▶ _RECORDS FOR PROCESSING_
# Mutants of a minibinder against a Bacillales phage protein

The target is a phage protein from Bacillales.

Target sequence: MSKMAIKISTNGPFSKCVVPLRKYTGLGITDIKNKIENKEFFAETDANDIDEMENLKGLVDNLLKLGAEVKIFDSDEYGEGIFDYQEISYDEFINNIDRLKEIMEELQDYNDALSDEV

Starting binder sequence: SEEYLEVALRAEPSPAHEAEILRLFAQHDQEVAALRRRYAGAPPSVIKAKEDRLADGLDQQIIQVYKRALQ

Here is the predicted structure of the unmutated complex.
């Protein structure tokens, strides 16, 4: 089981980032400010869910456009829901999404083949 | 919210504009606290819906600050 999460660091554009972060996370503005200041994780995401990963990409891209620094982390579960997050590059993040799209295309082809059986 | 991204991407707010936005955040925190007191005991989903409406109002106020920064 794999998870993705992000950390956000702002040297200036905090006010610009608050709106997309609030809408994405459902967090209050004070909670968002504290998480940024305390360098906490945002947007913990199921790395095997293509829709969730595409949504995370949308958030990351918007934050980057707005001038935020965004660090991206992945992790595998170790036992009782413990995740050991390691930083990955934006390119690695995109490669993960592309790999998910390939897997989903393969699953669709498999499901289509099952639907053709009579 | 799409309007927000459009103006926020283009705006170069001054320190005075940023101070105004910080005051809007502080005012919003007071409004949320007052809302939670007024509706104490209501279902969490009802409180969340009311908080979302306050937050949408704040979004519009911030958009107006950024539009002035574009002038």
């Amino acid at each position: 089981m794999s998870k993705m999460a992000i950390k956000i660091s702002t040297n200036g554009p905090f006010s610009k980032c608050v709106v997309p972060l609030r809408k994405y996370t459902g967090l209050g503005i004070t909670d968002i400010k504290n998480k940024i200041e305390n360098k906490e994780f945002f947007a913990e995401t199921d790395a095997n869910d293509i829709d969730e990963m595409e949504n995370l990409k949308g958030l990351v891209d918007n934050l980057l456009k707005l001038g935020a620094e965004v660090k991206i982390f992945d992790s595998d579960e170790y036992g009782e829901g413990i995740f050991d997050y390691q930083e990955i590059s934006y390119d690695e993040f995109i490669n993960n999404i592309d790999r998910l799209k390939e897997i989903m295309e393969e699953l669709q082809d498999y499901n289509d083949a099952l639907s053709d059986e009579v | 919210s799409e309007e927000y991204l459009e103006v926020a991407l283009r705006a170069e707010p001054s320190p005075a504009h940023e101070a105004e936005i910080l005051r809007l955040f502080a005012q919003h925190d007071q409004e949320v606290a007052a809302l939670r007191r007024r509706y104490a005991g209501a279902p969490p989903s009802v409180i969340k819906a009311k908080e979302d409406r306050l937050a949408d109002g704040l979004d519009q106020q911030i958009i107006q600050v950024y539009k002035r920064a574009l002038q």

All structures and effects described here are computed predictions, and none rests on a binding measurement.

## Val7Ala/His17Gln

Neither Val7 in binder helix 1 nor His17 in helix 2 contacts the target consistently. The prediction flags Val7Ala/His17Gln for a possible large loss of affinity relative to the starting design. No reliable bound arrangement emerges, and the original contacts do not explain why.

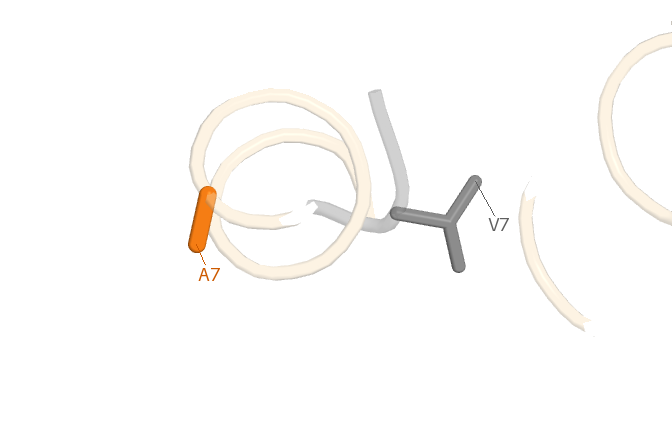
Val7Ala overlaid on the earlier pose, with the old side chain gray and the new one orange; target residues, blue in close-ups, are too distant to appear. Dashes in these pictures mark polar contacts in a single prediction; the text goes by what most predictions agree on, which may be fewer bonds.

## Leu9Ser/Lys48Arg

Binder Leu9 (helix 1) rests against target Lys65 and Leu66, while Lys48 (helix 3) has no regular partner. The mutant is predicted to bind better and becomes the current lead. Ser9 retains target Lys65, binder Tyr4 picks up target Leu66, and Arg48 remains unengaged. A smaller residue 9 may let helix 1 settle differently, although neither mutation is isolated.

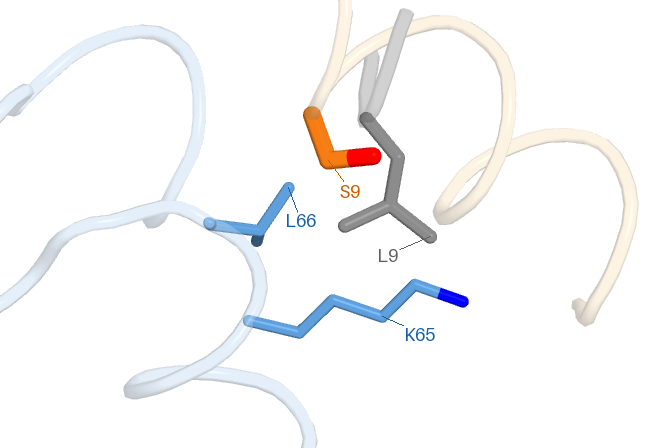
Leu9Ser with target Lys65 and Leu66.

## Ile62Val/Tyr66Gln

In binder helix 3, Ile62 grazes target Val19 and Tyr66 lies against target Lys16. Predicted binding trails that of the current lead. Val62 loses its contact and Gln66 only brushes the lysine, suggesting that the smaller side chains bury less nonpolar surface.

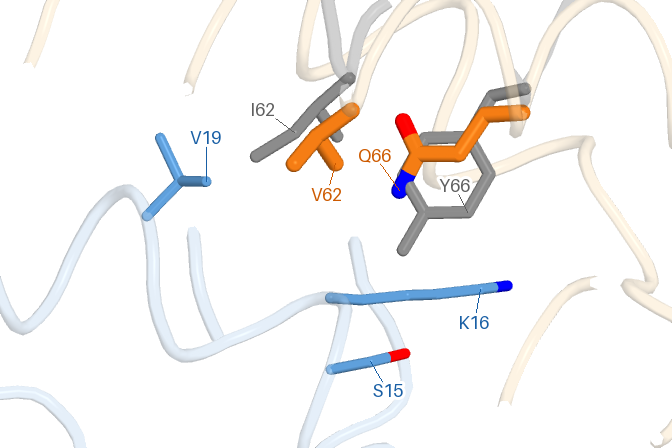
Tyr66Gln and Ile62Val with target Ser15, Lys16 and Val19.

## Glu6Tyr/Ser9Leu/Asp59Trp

▶ _WHAT IS REQUIRED_
All lines from the opening of the material through the line that contains "Here is the" are to be printed exactly, with no others.

▶ _SOLVED PROBLEM_
# Mutants of a minibinder against a Bacillales phage protein

The target is a phage protein from Bacillales.

Target sequence: MSKMAIKISTNGPFSKCVVPLRKYTGLGITDIKNKIENKEFFAETDANDIDEMENLKGLVDNLLKLGAEVKIFDSDEYGEGIFDYQEISYDEFINNIDRLKEIMEELQDYNDALSDEV

Starting binder sequence: SEEYLEVALRAEPSPAHEAEILRLFAQHDQEVAALRRRYAGAPPSVIKAKEDRLADGLDQQIIQVYKRALQ

Here is the predicted structure of the unmutated complex.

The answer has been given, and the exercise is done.